- _What you should do_
Search the data for the word "residues" and copy out every line that has it.

::: The data

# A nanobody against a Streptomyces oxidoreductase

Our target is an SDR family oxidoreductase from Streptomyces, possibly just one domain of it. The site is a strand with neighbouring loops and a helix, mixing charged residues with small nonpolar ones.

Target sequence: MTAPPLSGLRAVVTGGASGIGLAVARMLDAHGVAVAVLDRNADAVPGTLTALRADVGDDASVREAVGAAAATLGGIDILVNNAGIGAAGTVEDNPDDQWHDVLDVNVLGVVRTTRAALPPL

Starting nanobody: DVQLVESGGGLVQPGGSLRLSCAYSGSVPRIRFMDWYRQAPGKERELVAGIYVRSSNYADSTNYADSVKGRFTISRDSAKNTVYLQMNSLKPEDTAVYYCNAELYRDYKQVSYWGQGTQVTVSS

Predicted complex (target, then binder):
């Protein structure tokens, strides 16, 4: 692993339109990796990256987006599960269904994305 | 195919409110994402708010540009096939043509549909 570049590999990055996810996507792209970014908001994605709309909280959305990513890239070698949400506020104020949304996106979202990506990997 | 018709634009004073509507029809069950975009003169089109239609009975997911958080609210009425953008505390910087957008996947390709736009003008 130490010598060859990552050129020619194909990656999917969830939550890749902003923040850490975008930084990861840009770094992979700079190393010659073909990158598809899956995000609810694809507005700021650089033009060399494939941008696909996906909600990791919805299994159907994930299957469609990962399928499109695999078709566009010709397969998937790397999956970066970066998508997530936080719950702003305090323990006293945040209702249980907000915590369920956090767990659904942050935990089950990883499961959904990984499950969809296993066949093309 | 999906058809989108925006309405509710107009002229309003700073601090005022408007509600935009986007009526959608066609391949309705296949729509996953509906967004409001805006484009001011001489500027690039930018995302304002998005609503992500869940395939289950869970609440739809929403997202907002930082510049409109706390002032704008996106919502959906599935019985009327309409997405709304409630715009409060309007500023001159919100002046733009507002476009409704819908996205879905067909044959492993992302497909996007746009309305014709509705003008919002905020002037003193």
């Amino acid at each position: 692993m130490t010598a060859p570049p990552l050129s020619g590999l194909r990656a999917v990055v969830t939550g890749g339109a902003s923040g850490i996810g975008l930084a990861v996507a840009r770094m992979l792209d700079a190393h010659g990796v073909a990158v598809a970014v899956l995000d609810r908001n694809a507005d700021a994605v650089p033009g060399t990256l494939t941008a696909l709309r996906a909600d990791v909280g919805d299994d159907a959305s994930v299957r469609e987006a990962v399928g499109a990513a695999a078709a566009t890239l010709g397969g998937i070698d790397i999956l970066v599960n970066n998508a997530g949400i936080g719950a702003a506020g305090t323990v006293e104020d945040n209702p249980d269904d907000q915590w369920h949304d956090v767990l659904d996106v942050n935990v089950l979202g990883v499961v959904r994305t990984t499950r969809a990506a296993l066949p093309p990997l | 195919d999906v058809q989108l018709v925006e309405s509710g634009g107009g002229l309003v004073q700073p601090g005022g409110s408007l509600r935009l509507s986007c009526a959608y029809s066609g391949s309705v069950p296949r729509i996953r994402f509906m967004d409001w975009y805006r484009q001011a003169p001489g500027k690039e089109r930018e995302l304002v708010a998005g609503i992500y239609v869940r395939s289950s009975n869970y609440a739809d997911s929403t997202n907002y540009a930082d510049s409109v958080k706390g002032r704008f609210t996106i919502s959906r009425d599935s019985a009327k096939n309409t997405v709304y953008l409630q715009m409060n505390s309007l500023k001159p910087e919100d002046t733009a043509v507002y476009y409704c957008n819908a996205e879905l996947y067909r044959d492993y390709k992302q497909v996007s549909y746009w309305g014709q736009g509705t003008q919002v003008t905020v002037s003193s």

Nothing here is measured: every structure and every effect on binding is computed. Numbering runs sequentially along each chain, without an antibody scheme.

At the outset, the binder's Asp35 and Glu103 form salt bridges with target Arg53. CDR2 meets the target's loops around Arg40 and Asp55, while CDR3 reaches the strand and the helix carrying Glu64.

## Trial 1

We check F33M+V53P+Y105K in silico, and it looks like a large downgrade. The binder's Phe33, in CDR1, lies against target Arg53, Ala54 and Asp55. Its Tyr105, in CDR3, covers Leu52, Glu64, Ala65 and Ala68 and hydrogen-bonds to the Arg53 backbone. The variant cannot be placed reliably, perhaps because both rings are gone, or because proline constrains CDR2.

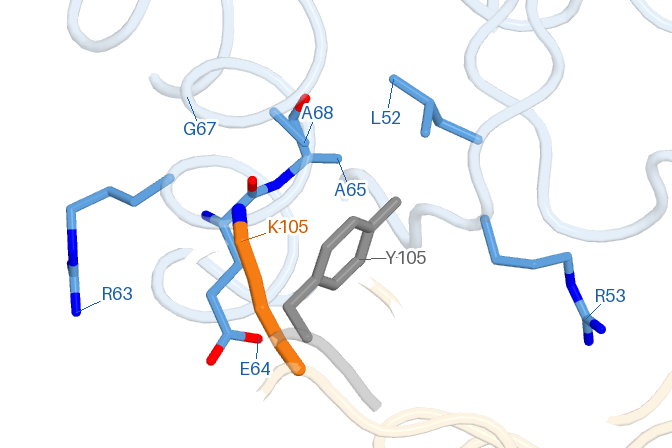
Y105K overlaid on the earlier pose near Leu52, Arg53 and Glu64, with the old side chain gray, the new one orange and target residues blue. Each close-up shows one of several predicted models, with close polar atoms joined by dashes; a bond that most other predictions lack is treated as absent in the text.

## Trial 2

::::::

- _Answer to this problem_
Our target is an SDR family oxidoreductase from Streptomyces, possibly just one domain of it. The site is a strand with neighbouring loops and a helix, mixing charged residues with small nonpolar ones.
Y105K overlaid on the earlier pose near Leu52, Arg53 and Glu64, with the old side chain gray, the new one orange and target residues blue. Each close-up shows one of several predicted models, with close polar atoms joined by dashes; a bond that most other predictions lack is treated as absent in the text.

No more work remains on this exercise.